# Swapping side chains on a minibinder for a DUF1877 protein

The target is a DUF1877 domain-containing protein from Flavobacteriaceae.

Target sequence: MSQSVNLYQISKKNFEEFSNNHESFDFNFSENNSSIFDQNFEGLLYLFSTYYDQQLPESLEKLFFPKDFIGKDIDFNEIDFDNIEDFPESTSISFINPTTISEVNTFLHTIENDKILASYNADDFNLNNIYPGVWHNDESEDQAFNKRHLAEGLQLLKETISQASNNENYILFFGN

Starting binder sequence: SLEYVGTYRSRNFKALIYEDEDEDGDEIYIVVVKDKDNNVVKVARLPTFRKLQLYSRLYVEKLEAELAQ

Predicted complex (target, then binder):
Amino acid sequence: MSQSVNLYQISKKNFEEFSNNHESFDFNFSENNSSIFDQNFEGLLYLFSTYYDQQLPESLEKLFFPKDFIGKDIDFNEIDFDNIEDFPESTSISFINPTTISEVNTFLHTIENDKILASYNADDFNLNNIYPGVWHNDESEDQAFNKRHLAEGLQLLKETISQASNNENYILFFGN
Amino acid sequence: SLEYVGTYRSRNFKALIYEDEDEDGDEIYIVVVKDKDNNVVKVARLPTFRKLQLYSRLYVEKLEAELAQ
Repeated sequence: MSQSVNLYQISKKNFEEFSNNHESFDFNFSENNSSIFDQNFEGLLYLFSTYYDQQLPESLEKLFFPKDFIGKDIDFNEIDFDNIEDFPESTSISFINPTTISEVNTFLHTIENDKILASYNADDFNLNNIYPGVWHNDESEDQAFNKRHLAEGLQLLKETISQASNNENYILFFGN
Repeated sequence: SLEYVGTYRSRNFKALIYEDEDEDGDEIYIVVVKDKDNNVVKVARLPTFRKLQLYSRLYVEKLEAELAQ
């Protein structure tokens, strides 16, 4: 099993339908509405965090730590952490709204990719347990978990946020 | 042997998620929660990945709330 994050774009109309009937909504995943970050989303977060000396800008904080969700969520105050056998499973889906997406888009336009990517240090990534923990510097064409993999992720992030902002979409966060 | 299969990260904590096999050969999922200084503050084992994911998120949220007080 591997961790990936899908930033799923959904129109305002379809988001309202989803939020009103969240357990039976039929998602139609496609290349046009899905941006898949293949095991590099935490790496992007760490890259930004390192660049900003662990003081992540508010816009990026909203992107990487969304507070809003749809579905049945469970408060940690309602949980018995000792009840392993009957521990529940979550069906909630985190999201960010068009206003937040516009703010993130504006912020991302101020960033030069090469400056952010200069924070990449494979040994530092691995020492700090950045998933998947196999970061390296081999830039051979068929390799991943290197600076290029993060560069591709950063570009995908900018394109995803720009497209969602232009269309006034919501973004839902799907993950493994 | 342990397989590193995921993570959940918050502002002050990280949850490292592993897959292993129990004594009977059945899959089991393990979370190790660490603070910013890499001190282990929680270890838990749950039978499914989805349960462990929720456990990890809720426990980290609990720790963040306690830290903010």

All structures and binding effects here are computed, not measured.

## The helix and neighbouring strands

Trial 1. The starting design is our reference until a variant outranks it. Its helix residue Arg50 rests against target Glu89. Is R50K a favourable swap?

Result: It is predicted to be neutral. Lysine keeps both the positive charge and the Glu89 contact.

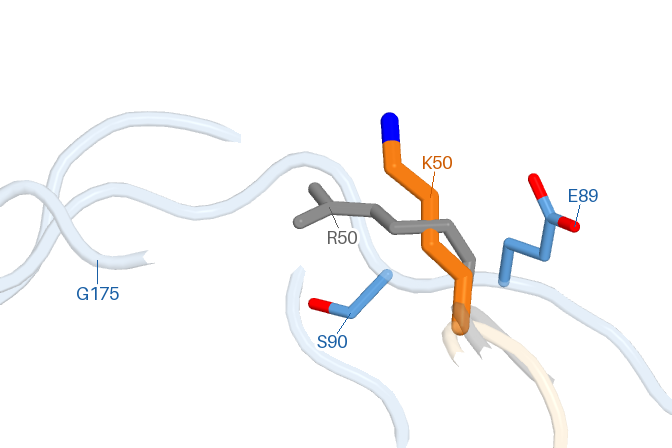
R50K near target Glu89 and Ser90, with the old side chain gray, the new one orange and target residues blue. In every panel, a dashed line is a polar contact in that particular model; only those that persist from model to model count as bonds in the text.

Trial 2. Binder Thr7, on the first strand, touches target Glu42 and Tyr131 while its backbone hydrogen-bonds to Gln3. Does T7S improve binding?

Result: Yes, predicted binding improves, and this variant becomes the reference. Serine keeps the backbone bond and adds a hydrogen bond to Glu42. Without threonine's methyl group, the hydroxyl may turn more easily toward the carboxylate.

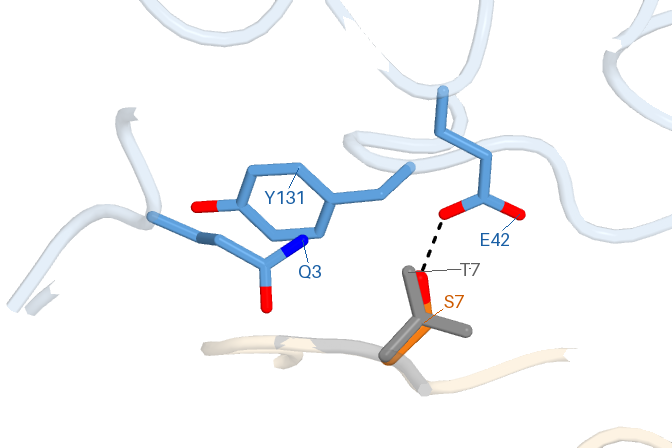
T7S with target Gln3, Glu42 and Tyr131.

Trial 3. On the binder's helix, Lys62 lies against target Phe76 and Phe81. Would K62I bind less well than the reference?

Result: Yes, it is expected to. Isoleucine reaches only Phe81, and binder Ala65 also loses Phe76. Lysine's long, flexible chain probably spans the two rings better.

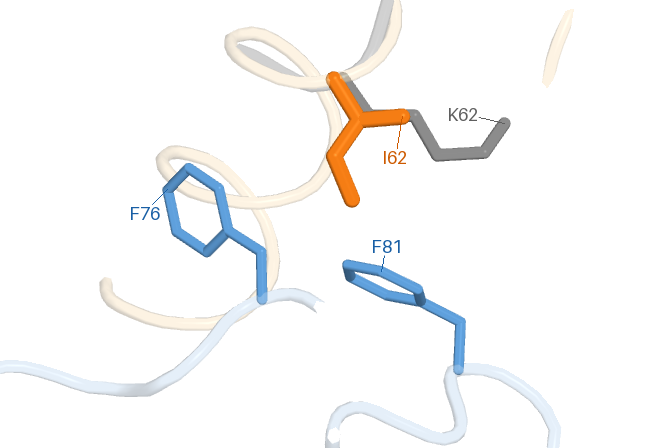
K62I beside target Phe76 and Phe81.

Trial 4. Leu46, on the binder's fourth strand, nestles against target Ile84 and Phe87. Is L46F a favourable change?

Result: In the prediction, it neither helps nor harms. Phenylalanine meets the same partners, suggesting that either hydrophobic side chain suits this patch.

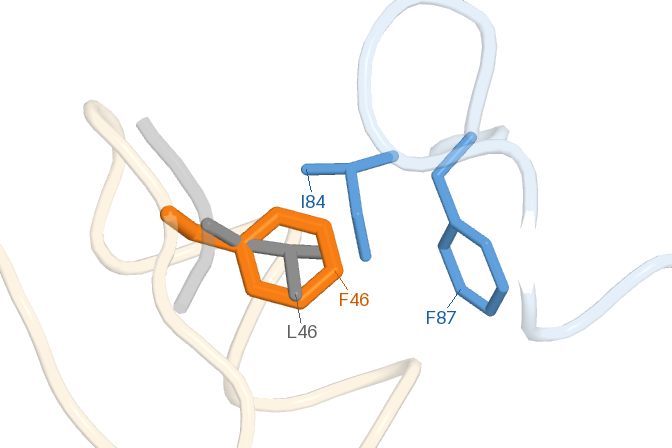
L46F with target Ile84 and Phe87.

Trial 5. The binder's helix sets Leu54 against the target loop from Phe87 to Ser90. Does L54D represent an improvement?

• Work request: Search the entries for the string "reference" and collect each line that has it.

• Reply:
Trial 1. The starting design is our reference until a variant outranks it. Its helix residue Arg50 rests against target Glu89. Is R50K a favourable swap?
Result: Yes, predicted binding improves, and this variant becomes the reference. Serine keeps the backbone bond and adds a hydrogen bond to Glu42. Without threonine's methyl group, the hydroxyl may turn more easily toward the carboxylate.
Trial 3. On the binder's helix, Lys62 lies against target Phe76 and Phe81. Would K62I bind less well than the reference?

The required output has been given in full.